### Problem to work on
Reproduce, from the lines below, exactly the stretch that begins at the line containing "## Step 6: Arginine 61 to lysine" and ends at the line containing "Both positions lie", both included.
┄┄┄┄┄┄┄┄┄┄
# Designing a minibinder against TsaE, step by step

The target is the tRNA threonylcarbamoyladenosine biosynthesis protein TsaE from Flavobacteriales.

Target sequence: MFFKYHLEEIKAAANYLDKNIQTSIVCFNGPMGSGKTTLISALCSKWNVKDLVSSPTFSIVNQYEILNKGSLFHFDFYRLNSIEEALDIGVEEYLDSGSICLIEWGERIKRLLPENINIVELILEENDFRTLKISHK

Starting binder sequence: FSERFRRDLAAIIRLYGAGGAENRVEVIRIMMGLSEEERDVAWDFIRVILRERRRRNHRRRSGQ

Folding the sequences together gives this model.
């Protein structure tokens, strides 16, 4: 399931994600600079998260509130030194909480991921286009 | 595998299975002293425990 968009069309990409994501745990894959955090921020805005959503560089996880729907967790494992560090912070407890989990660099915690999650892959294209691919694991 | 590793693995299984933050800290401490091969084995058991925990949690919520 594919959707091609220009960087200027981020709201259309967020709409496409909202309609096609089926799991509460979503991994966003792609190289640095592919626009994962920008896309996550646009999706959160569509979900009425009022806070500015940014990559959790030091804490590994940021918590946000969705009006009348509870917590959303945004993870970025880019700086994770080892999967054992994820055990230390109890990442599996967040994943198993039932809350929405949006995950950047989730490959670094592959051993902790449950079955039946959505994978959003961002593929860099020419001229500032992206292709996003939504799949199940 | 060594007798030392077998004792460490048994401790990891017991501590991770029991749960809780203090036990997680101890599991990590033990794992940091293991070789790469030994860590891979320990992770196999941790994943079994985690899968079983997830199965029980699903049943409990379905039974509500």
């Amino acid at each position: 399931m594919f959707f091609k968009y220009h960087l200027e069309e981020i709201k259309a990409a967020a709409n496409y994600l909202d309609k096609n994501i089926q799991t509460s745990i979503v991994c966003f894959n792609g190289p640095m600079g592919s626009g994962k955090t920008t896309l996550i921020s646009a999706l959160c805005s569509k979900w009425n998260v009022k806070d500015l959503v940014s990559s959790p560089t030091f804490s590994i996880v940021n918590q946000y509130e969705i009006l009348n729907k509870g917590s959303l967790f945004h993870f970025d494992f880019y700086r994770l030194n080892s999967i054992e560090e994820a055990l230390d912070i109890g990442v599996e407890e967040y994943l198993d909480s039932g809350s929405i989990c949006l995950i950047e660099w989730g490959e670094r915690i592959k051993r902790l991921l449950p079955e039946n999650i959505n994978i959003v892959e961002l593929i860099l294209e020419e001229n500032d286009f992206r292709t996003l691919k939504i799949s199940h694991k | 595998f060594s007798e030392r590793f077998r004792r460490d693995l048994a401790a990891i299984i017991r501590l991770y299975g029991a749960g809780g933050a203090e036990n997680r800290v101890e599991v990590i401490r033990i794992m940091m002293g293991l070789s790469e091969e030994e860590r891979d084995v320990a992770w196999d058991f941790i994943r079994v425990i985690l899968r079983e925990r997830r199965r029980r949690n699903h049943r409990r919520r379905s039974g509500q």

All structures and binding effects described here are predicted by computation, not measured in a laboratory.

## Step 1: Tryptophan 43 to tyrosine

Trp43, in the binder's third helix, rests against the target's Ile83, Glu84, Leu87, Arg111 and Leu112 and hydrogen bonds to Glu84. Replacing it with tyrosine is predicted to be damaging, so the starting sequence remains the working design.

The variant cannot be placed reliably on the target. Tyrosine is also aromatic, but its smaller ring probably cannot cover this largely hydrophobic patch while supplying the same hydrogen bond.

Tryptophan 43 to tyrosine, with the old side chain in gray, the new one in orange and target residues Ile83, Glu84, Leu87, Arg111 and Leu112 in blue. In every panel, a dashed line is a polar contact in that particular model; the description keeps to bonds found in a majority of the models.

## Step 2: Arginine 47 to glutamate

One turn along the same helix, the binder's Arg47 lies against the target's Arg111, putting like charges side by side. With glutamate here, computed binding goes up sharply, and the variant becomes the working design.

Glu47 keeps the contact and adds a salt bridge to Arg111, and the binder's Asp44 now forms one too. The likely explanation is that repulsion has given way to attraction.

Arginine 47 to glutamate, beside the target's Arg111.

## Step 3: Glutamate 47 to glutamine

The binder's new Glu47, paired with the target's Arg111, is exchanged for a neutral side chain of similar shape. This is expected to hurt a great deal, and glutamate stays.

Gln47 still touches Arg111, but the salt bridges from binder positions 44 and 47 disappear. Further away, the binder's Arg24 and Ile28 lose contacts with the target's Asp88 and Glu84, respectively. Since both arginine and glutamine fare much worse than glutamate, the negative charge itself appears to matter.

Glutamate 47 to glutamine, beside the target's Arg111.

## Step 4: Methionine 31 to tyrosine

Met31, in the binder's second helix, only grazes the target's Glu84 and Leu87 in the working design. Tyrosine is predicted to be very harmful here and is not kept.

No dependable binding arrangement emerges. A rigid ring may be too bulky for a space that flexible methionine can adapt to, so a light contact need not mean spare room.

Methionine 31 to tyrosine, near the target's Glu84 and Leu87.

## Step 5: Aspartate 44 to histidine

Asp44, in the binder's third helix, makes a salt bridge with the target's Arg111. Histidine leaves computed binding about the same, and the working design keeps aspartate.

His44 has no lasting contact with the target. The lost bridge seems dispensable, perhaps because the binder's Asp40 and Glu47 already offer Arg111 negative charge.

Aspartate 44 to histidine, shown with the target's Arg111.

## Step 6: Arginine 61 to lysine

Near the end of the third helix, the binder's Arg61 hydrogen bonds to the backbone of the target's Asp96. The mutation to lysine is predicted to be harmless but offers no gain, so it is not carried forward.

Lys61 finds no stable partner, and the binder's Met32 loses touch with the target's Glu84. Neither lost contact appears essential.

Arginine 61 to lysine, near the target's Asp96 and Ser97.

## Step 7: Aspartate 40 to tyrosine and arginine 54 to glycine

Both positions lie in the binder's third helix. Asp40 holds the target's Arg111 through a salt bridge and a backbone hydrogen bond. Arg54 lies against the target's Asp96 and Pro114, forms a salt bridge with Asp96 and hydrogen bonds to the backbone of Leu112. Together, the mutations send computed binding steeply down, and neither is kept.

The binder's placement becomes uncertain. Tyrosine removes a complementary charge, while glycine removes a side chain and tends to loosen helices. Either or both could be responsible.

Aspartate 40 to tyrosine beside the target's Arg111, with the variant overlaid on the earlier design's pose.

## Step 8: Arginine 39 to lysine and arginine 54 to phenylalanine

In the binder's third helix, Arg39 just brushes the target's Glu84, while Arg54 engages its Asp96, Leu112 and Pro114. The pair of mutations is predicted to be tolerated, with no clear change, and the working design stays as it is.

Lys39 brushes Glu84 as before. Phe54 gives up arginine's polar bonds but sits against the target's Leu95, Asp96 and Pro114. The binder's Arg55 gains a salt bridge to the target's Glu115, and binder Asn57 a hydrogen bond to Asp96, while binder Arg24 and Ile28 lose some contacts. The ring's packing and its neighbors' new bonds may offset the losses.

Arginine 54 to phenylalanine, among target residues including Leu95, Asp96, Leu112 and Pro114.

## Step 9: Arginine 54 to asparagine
┄┄┄┄┄┄┄┄┄┄
### Response for this exercise
## Step 6: Arginine 61 to lysine

Near the end of the third helix, the binder's Arg61 hydrogen bonds to the backbone of the target's Asp96. The mutation to lysine is predicted to be harmless but offers no gain, so it is not carried forward.

Lys61 finds no stable partner, and the binder's Met32 loses touch with the target's Glu84. Neither lost contact appears essential.

Arginine 61 to lysine, near the target's Asp96 and Ser97.

## Step 7: Aspartate 40 to tyrosine and arginine 54 to glycine

Both positions lie in the binder's third helix. Asp40 holds the target's Arg111 through a salt bridge and a backbone hydrogen bond. Arg54 lies against the target's Asp96 and Pro114, forms a salt bridge with Asp96 and hydrogen bonds to the backbone of Leu112. Together, the mutations send computed binding steeply down, and neither is kept.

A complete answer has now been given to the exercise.